EXERCISE INSTRUCTIONS:
Write out, word for word, the part of the listing below that opens with the line containing "User: Binder Arg81 touches" and closes with the line containing "Leucine in place of Arg81 near", keeping both of those lines and adding no others.

INPUT RECORDS:

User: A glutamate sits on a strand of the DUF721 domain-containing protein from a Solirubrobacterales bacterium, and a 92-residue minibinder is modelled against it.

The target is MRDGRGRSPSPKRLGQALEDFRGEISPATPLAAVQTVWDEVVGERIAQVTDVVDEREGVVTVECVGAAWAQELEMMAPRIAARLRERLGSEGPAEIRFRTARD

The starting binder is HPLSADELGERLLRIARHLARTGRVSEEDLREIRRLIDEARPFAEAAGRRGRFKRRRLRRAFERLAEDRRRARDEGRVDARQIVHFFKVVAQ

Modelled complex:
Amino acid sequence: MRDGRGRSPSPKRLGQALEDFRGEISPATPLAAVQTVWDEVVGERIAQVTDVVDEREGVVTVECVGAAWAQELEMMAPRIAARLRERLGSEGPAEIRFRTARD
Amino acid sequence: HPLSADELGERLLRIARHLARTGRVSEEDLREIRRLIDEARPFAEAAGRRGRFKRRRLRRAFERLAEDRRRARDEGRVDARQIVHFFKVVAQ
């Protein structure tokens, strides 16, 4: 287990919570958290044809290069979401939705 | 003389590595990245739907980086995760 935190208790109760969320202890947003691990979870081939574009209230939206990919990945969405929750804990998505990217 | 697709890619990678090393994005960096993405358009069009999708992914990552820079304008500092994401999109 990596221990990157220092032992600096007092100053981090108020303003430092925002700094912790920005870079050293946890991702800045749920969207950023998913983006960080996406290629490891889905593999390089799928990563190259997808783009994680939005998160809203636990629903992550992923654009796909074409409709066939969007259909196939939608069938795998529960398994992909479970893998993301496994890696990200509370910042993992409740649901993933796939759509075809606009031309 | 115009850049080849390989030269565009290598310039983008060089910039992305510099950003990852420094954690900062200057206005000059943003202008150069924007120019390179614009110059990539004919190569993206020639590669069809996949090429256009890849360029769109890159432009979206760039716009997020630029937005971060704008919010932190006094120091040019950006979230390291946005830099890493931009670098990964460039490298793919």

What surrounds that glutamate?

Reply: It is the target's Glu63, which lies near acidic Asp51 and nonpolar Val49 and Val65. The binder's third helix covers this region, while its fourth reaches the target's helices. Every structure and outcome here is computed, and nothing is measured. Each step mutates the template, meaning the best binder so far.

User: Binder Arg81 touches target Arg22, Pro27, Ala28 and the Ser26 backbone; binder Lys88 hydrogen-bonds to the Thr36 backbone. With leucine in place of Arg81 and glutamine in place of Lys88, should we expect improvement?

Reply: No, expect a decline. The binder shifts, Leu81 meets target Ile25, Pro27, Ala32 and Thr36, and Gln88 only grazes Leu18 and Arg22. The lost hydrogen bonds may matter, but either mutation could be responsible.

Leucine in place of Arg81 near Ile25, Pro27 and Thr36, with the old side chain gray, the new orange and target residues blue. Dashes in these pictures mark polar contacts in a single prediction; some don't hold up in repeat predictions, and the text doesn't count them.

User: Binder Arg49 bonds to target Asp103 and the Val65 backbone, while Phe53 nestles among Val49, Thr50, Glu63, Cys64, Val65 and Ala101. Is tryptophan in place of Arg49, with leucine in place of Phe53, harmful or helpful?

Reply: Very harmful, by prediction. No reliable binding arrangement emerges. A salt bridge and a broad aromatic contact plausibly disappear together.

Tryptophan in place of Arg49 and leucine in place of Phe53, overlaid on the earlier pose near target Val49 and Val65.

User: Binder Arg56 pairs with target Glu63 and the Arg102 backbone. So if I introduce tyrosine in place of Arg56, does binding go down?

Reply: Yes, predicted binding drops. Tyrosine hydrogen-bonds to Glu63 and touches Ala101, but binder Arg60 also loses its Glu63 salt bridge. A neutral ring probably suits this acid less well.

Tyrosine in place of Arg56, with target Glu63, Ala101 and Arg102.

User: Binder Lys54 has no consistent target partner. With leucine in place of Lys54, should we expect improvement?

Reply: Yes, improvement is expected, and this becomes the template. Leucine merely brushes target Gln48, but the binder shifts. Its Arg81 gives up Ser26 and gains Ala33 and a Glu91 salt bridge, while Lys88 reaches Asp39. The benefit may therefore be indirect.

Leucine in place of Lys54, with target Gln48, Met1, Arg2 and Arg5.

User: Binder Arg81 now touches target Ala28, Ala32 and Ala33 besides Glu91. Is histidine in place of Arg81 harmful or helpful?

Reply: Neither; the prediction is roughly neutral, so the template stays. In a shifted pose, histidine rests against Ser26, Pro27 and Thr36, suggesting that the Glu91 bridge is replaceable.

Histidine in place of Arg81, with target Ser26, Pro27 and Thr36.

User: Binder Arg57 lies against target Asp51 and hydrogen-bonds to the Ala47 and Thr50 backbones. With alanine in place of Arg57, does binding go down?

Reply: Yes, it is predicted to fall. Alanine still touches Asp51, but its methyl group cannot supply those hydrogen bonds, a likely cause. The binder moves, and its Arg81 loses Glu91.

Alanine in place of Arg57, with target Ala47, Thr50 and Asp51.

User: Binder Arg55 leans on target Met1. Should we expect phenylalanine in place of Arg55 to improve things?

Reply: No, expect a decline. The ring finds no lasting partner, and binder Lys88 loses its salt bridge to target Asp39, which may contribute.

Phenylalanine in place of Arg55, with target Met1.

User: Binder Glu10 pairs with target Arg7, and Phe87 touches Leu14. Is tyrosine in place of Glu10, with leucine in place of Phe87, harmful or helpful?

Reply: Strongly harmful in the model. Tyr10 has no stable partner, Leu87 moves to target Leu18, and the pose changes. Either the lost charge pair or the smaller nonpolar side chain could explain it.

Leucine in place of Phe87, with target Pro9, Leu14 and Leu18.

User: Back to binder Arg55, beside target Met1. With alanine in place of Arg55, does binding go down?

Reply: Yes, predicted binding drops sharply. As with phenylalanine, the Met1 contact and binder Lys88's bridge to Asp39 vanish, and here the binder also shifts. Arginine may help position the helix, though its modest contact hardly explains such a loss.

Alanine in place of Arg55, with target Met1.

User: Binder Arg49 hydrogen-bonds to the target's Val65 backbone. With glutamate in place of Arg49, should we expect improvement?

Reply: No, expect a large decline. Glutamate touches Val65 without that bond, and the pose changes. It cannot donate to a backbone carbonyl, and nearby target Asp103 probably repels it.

---

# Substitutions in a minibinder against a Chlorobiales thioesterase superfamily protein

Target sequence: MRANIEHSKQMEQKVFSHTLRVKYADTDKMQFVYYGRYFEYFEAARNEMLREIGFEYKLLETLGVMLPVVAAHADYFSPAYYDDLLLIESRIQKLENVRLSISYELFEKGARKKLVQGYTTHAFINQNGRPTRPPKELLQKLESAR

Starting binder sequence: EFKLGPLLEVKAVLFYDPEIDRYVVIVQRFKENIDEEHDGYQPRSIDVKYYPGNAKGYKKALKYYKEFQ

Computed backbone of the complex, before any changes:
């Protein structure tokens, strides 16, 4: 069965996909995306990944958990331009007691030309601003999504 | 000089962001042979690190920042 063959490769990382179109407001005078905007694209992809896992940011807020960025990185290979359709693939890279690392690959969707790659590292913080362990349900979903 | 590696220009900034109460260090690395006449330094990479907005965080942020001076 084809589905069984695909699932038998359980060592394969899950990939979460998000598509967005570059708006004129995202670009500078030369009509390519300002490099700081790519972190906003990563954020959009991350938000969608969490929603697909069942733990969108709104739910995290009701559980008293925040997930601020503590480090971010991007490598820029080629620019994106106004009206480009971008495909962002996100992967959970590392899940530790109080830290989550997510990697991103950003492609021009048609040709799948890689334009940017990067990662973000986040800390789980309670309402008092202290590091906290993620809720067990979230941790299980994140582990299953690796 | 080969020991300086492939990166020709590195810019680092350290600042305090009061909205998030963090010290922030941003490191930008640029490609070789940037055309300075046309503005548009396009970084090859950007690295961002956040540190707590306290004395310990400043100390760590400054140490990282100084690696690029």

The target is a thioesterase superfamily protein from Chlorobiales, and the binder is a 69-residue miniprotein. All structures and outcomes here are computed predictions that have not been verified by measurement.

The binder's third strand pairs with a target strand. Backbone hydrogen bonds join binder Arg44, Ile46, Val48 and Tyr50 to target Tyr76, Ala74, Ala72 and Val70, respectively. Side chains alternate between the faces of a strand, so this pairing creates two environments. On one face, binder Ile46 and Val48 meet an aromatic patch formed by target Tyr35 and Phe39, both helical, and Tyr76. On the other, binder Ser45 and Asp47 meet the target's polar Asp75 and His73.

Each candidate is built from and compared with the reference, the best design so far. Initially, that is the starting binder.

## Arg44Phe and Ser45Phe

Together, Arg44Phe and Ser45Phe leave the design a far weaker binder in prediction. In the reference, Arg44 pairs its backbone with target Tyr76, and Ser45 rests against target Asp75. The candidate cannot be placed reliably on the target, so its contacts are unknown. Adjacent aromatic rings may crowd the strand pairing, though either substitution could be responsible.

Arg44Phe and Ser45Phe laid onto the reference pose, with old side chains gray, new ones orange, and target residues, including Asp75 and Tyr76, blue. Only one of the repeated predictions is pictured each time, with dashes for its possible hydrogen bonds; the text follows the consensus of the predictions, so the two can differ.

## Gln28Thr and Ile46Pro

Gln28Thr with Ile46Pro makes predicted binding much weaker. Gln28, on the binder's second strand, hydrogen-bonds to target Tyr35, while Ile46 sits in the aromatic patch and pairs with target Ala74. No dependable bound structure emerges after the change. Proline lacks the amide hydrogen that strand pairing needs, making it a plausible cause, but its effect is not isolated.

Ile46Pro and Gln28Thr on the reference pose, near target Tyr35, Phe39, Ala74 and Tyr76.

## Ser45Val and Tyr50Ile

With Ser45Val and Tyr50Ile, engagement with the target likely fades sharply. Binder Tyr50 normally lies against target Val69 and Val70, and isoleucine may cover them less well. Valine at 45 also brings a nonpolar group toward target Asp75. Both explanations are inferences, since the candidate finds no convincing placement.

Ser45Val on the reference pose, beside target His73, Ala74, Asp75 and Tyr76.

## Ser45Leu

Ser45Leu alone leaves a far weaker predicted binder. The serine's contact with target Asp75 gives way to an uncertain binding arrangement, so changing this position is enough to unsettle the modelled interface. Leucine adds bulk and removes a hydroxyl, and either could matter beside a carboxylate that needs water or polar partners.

OUTPUT OF THE TASK:
User: Binder Arg81 touches target Arg22, Pro27, Ala28 and the Ser26 backbone; binder Lys88 hydrogen-bonds to the Thr36 backbone. With leucine in place of Arg81 and glutamine in place of Lys88, should we expect improvement?

Reply: No, expect a decline. The binder shifts, Leu81 meets target Ile25, Pro27, Ala32 and Thr36, and Gln88 only grazes Leu18 and Arg22. The lost hydrogen bonds may matter, but either mutation could be responsible.

Leucine in place of Arg81 near Ile25, Pro27 and Thr36, with the old side chain gray, the new orange and target residues blue. Dashes in these pictures mark polar contacts in a single prediction; some don't hold up in repeat predictions, and the text doesn't count them.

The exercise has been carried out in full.